What to do: Repeat only the lines below from the one containing "Starting nanobody (VHH)" through the one containing "A model of the", inclusive, exactly as written.

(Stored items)
# # #
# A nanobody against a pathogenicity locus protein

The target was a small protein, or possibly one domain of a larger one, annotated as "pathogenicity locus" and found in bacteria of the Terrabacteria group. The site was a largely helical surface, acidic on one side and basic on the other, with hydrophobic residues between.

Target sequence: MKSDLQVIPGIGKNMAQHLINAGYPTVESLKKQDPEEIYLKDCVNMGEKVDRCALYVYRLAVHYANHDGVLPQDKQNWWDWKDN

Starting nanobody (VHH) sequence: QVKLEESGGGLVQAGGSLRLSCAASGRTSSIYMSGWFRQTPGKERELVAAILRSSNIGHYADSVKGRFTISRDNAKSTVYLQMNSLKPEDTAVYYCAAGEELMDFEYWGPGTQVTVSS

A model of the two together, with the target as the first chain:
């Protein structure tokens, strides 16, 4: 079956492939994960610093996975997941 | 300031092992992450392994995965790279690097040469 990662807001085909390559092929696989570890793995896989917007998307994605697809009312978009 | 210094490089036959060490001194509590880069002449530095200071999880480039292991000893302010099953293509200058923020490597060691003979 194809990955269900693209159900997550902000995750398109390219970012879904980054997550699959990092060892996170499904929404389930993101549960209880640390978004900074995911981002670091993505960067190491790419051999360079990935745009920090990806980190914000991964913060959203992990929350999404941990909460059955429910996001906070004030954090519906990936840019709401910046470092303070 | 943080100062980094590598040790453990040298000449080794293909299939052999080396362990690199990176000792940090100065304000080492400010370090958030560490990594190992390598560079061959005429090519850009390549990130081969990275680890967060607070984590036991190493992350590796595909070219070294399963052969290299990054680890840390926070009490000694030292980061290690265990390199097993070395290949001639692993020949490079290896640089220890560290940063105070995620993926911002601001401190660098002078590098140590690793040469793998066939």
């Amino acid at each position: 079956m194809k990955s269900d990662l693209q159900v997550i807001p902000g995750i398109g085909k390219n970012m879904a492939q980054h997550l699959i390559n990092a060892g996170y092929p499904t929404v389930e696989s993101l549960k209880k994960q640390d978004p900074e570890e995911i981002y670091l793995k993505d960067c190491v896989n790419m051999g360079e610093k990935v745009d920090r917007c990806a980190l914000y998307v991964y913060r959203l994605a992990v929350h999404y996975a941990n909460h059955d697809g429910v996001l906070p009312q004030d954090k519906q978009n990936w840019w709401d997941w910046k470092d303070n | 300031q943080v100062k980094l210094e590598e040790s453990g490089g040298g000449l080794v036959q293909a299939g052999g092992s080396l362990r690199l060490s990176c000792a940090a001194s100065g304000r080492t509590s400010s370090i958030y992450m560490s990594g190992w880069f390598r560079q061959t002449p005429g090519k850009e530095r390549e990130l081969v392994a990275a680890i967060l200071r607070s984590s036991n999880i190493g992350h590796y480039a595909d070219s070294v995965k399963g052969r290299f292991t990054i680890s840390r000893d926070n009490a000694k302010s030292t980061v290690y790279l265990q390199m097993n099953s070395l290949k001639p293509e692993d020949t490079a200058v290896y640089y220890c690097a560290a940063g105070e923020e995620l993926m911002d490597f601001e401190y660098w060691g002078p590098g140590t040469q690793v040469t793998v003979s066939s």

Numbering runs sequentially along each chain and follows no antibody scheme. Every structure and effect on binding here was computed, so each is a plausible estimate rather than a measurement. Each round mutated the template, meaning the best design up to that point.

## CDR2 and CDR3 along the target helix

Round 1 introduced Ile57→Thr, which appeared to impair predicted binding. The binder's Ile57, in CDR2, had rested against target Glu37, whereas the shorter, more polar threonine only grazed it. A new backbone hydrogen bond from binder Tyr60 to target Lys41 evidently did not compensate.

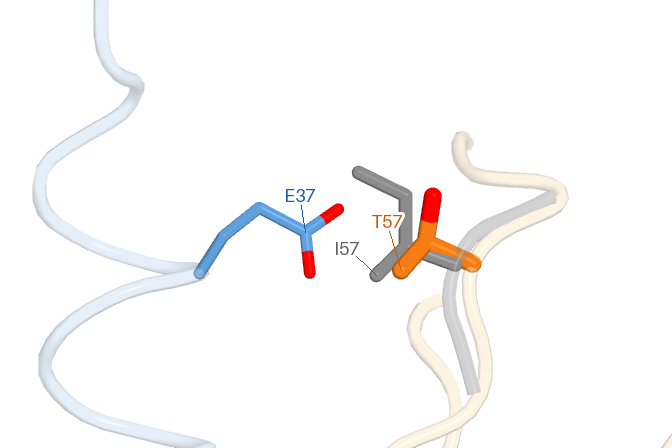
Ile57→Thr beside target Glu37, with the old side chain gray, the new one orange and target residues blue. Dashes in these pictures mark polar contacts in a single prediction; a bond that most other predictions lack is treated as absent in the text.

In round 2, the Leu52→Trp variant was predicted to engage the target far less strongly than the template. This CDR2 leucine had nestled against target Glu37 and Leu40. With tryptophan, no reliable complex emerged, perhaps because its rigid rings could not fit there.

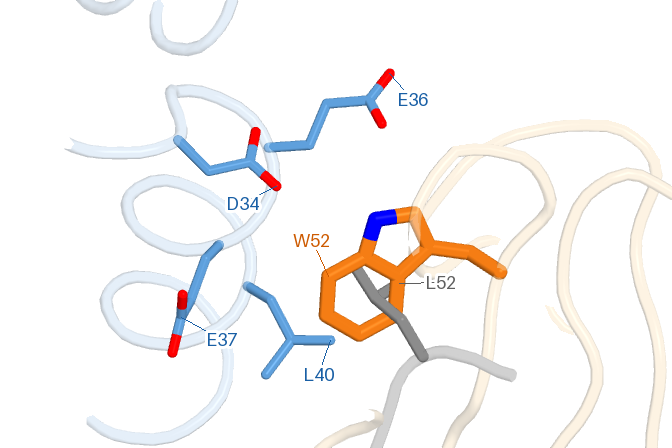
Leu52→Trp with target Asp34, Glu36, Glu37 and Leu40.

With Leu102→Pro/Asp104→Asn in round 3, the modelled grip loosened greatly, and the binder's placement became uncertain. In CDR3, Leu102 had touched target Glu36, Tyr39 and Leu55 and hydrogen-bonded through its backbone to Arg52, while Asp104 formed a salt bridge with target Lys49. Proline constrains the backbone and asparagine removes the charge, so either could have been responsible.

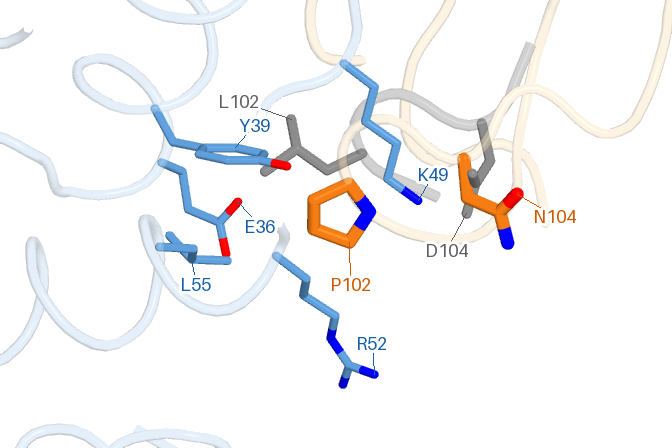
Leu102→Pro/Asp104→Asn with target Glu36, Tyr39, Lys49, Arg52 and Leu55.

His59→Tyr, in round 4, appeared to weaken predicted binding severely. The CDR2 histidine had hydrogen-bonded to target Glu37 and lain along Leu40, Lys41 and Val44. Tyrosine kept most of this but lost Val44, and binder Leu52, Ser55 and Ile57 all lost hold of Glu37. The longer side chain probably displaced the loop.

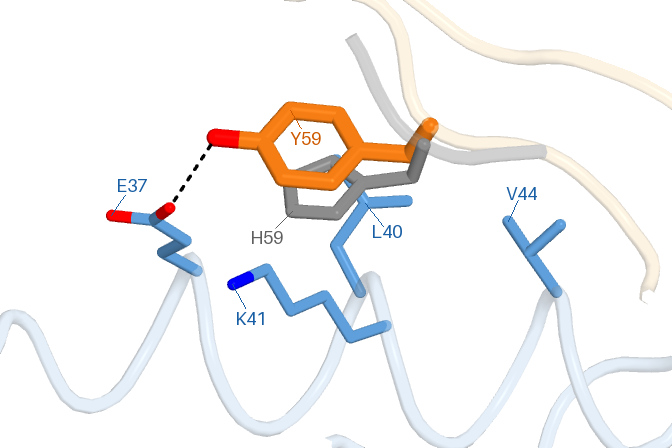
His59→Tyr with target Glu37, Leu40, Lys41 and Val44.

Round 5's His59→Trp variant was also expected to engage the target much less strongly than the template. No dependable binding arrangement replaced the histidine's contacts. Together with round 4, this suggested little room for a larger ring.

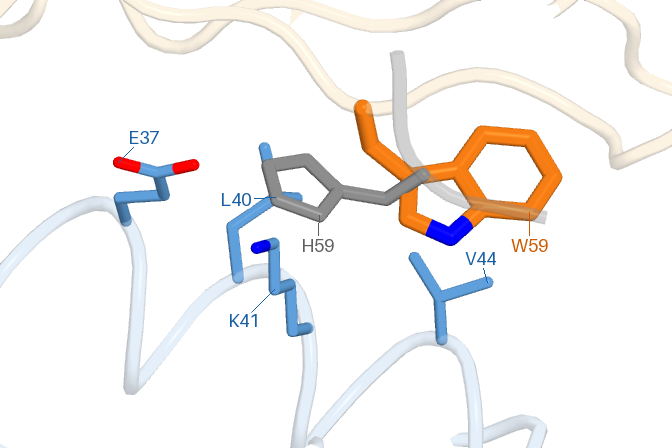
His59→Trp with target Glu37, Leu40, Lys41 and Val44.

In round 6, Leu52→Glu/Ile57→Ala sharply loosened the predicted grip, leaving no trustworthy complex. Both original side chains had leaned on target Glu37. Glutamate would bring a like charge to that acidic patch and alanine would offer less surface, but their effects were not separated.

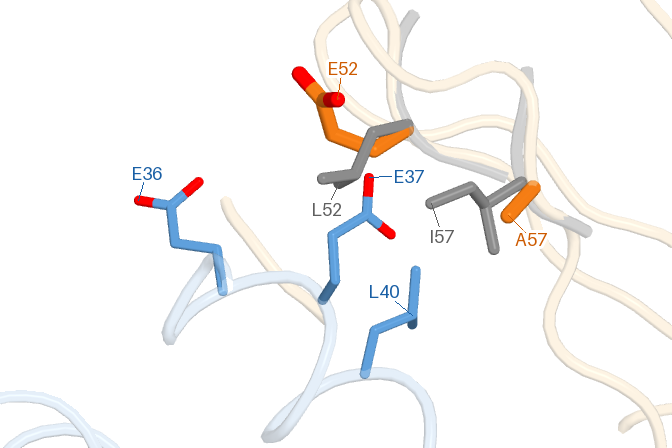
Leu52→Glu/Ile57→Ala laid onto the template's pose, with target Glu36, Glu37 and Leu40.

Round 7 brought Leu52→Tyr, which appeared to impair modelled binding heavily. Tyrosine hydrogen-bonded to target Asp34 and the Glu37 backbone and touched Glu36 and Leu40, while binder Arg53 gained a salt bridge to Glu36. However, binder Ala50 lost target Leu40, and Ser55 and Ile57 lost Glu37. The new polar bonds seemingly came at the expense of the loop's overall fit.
# # #
Answer:
Starting nanobody (VHH) sequence: QVKLEESGGGLVQAGGSLRLSCAASGRTSSIYMSGWFRQTPGKERELVAAILRSSNIGHYADSVKGRFTISRDNAKSTVYLQMNSLKPEDTAVYYCAAGEELMDFEYWGPGTQVTVSS

A model of the two together, with the target as the first chain:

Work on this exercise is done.